## Try it
For every line that contains the string "beside", pull that line out of the material below.

## Task inputs

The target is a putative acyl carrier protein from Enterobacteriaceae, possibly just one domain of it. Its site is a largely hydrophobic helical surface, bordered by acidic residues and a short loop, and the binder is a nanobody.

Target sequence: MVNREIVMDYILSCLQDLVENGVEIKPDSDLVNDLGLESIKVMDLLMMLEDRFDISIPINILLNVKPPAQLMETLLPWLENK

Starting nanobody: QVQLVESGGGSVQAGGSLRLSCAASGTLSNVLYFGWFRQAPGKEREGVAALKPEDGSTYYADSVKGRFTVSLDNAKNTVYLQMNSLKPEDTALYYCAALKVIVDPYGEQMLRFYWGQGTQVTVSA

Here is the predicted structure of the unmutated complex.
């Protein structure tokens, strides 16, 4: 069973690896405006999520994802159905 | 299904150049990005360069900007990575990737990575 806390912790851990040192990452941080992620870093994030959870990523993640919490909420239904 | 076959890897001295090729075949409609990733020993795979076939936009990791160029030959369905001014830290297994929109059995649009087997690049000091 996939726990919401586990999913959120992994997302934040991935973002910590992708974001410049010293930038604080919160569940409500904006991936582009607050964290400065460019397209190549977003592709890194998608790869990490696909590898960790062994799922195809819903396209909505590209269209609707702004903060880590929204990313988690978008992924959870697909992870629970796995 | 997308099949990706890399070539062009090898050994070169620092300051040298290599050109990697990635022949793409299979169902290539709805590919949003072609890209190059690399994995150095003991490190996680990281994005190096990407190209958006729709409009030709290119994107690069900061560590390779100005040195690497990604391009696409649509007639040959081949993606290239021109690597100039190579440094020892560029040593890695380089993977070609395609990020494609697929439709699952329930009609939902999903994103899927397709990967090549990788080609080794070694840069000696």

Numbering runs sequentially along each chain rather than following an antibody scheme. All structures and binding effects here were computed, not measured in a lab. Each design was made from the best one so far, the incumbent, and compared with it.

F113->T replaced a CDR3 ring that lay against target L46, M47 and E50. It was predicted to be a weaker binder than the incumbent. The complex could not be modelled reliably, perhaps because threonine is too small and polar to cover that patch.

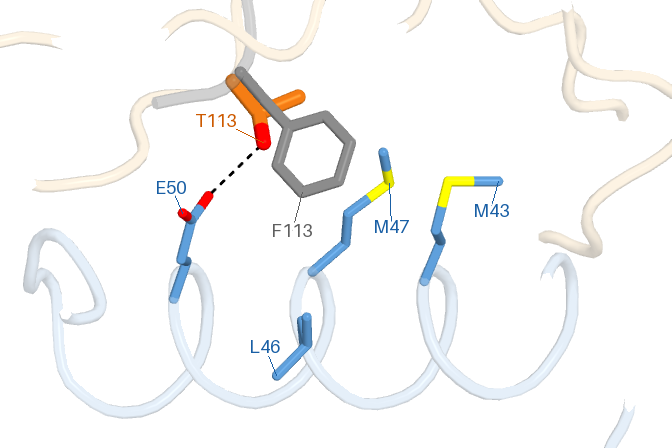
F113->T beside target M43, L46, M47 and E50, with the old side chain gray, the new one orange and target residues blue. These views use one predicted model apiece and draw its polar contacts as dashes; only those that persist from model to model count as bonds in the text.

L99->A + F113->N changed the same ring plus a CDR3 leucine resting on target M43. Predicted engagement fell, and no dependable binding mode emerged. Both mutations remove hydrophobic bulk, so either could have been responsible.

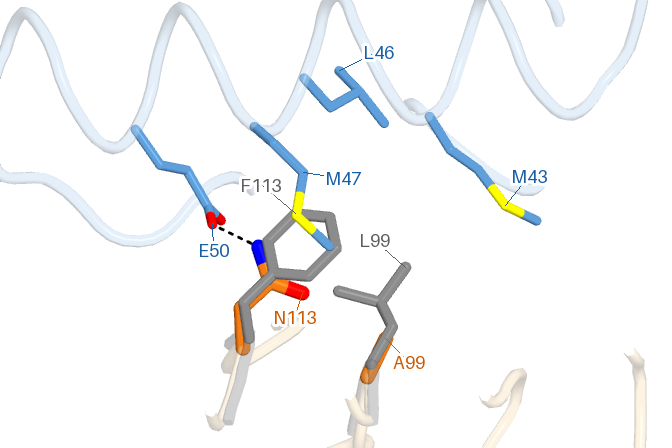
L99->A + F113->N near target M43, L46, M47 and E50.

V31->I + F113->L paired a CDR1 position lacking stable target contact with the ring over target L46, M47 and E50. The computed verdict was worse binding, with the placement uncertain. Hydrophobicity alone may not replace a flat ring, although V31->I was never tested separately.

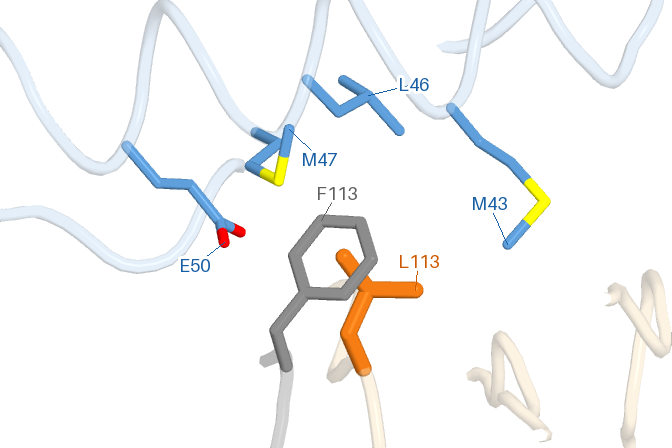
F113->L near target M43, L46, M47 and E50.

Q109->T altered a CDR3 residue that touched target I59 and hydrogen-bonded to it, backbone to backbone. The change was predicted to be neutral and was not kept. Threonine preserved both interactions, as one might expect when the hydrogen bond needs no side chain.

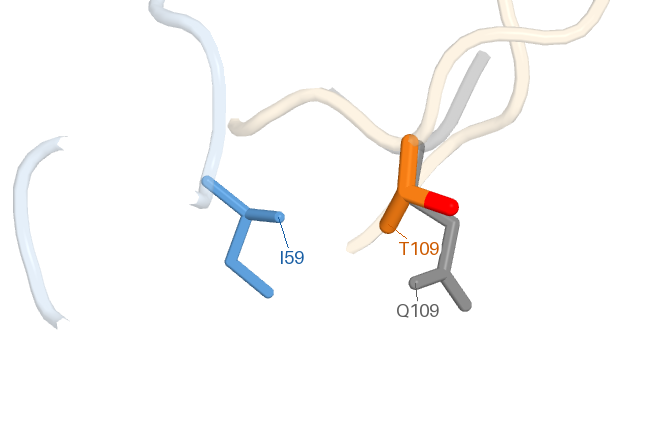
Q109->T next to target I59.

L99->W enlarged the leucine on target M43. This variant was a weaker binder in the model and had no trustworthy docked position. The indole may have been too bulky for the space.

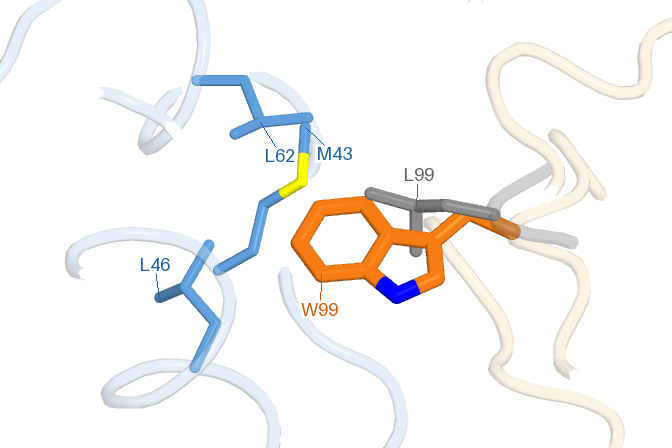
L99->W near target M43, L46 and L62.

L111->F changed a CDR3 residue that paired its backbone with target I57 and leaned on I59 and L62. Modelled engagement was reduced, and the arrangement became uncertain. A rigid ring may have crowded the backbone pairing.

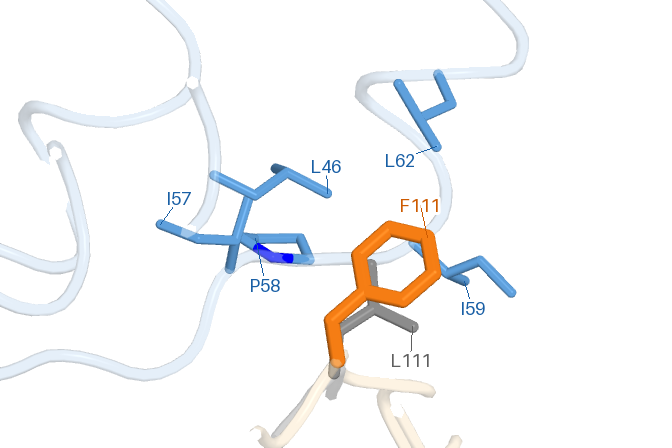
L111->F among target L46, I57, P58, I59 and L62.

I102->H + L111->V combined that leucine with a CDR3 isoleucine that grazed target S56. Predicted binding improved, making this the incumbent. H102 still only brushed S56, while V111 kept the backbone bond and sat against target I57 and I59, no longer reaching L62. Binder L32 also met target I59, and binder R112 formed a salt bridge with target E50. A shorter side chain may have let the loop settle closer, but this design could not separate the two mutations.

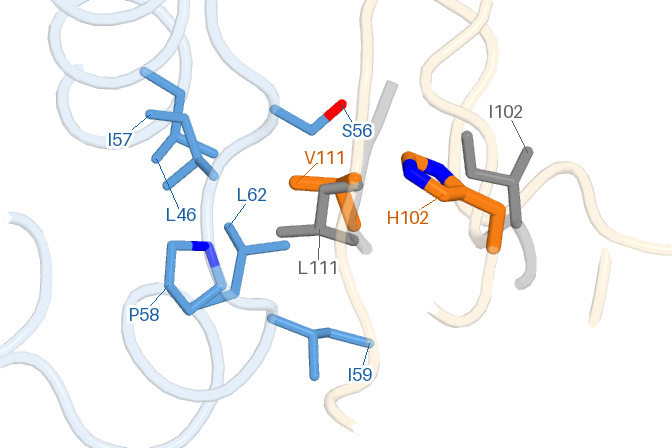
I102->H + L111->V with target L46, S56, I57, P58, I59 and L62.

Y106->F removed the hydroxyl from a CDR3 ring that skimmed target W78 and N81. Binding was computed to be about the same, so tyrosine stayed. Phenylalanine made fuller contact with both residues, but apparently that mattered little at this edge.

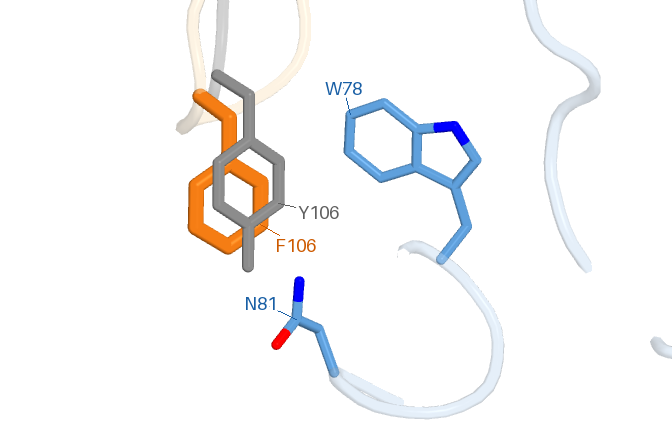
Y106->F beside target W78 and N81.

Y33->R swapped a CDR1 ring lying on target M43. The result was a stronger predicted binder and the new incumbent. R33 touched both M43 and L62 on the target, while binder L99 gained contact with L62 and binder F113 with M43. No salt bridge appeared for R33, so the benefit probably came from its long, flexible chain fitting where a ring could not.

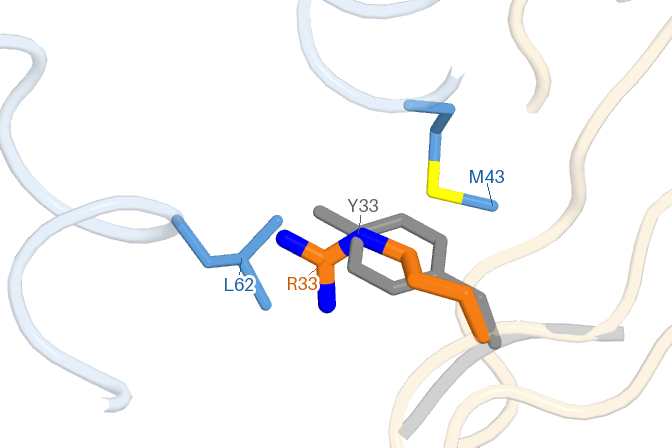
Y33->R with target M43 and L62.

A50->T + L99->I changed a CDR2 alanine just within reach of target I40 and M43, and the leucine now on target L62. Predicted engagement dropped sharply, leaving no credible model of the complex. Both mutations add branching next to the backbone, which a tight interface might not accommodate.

## Answer for the task
F113->T beside target M43, L46, M47 and E50, with the old side chain gray, the new one orange and target residues blue. These views use one predicted model apiece and draw its polar contacts as dashes; only those that persist from model to model count as bonds in the text.
Y106->F beside target W78 and N81.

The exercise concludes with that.